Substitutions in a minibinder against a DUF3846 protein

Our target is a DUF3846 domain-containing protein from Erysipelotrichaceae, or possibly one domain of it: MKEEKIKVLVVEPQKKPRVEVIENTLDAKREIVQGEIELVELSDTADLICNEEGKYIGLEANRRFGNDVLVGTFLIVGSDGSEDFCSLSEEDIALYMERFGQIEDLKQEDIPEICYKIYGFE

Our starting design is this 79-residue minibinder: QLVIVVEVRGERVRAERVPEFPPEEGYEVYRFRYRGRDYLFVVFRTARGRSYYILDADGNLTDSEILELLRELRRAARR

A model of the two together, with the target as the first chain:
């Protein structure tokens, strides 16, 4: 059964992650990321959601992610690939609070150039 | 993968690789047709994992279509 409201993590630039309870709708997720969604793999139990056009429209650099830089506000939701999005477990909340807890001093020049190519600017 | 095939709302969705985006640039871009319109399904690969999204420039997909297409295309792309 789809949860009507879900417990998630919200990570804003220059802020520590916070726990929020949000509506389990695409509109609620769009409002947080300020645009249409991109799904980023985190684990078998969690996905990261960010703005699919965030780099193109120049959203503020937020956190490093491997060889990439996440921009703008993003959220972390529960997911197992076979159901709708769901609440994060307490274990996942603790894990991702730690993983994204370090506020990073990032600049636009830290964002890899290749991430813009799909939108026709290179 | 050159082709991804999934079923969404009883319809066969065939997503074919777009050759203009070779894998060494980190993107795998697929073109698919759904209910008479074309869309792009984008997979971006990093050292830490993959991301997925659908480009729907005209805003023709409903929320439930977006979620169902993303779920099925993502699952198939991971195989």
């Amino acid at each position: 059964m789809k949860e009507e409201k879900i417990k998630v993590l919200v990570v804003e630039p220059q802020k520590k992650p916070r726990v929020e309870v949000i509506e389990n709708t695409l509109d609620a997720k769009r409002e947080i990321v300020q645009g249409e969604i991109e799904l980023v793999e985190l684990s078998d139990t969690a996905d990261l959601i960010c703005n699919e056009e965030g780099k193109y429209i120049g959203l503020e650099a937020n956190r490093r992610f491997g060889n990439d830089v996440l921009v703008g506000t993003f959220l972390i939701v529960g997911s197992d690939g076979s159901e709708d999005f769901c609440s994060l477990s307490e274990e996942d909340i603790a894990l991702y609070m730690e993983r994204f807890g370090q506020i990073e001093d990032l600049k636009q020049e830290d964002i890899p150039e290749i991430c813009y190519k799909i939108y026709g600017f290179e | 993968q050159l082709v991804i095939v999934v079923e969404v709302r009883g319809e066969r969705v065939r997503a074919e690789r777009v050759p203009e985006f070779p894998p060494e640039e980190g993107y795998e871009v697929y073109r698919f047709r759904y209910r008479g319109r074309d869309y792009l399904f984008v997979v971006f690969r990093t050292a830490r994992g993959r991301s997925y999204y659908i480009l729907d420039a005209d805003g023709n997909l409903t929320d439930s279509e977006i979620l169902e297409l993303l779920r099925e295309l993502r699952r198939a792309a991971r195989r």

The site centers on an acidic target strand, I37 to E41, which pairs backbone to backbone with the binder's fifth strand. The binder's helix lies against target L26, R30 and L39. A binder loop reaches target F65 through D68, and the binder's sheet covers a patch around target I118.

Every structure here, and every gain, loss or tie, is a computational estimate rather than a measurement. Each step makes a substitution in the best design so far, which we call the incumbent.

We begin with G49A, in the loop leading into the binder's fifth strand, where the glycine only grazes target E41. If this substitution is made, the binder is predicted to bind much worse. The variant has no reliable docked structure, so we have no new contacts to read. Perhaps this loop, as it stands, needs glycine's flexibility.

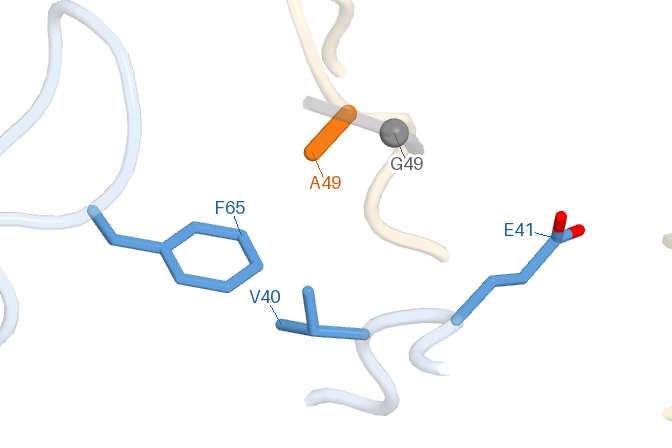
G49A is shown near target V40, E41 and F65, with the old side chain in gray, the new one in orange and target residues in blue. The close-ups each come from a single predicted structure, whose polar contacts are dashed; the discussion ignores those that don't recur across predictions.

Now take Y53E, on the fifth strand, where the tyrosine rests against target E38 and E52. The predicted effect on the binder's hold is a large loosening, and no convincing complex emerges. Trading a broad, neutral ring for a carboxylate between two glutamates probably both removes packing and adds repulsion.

◆ **TASK TO CARRY OUT**: Only lines that contain the string "minibinder" count; pick each one out of the records and copy it.

◆ **TASK RESPONSE**:
Substitutions in a minibinder against a DUF3846 protein
Our starting design is this 79-residue minibinder: QLVIVVEVRGERVRAERVPEFPPEEGYEVYRFRYRGRDYLFVVFRTARGRSYYILDADGNLTDSEILELLRELRRAARR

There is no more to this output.